(Stored items)
:::
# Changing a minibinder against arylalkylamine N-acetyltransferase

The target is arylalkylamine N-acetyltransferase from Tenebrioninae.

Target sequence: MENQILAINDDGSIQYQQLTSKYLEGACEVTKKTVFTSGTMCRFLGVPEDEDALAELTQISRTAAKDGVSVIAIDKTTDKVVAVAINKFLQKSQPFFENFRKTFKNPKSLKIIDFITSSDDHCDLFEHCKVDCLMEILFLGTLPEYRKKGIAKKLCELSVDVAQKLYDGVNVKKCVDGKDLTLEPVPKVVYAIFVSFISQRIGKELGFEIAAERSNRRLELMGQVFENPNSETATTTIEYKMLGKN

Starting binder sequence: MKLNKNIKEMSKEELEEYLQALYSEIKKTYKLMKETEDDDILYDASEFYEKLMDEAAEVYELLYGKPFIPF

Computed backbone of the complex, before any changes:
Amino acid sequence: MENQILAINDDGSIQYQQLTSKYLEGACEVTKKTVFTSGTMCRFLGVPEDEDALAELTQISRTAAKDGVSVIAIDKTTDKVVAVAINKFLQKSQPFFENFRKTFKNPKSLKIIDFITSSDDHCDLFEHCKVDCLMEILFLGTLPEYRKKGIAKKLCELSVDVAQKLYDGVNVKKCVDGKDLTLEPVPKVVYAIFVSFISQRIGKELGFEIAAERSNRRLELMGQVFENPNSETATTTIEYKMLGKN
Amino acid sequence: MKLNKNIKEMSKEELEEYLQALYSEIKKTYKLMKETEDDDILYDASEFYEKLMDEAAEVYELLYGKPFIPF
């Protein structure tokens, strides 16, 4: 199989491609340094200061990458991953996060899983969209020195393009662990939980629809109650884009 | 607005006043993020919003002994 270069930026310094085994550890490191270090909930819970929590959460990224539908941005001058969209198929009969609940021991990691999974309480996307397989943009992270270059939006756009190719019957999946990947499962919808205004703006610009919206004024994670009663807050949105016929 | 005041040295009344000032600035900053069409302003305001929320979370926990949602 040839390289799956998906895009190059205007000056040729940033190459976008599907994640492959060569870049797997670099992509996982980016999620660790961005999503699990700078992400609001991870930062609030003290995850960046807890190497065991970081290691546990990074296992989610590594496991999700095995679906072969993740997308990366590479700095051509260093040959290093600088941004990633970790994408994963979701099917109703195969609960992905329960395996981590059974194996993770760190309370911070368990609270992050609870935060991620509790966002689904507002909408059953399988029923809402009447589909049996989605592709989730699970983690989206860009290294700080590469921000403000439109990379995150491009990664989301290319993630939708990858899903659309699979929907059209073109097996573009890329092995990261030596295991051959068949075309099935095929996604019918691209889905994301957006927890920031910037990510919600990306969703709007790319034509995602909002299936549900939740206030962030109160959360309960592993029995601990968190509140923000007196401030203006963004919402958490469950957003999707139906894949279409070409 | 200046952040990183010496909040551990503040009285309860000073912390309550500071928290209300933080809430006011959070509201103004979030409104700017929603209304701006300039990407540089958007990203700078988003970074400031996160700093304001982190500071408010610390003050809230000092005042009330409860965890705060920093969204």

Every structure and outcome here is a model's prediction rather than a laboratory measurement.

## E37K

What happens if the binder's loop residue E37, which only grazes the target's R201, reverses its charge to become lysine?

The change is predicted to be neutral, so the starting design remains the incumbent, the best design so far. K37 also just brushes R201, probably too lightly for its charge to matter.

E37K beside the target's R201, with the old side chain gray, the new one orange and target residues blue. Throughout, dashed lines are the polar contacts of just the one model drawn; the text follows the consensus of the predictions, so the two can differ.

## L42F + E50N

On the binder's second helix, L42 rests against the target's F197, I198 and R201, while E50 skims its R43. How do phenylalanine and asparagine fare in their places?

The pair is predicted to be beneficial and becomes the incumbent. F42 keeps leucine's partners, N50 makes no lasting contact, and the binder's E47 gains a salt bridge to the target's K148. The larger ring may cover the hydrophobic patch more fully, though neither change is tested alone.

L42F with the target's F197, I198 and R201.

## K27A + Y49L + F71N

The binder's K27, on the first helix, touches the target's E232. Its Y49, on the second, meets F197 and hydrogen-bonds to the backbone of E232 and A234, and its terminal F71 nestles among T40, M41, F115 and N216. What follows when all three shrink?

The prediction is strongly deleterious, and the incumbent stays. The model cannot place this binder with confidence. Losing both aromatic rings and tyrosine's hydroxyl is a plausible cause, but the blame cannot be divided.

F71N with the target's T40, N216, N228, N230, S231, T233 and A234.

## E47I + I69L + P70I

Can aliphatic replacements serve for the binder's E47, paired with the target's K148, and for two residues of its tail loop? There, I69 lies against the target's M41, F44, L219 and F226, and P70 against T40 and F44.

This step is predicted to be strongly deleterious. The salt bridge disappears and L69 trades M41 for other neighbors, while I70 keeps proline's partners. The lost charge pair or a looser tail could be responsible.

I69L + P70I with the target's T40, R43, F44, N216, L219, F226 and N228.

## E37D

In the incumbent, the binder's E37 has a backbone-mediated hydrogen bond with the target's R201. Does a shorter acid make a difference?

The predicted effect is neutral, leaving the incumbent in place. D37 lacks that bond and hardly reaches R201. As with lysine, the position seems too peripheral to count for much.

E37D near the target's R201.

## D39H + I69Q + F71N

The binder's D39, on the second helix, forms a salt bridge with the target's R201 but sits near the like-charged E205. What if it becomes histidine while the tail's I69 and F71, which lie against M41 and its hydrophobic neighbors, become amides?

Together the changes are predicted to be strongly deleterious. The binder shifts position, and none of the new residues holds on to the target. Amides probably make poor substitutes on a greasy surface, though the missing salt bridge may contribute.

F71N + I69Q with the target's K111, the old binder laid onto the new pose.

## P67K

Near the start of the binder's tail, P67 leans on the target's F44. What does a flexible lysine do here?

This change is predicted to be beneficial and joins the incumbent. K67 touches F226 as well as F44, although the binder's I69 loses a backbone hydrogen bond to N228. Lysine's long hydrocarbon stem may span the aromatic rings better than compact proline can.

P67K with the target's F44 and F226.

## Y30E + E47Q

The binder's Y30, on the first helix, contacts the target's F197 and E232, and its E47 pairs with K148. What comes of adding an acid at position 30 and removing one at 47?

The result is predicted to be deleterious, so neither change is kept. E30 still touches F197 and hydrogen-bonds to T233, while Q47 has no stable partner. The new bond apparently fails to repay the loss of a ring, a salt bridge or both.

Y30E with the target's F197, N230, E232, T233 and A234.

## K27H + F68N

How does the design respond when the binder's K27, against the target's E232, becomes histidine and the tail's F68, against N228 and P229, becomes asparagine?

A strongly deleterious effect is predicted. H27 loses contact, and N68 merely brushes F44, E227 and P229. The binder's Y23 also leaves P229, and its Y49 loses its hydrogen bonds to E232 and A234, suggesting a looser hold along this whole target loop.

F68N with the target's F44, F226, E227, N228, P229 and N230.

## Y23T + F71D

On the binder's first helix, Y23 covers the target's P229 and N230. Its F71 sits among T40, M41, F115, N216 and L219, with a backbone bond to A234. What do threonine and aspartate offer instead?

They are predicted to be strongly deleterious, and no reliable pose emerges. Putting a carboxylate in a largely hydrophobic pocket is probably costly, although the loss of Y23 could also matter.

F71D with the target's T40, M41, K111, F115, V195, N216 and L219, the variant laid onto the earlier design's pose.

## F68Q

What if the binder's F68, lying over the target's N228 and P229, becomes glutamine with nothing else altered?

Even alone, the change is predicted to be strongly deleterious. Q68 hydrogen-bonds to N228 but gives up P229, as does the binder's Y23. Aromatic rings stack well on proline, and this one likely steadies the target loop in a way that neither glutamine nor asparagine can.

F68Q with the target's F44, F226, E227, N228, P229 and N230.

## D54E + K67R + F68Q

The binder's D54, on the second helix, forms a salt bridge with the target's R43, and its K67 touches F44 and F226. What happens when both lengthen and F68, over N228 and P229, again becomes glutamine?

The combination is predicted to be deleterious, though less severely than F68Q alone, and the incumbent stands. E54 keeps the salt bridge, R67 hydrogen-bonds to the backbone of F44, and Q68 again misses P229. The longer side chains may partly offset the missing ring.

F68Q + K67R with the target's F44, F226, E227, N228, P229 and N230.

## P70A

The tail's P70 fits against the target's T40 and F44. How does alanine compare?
:::
- _Prompt_
Only the lines above from the one with "F71N with the" up to and including the one with "## E47I + I69L + P70I" should be repeated, exactly as written.

- _Problem solution_
F71N with the target's T40, N216, N228, N230, S231, T233 and A234.

## E47I + I69L + P70I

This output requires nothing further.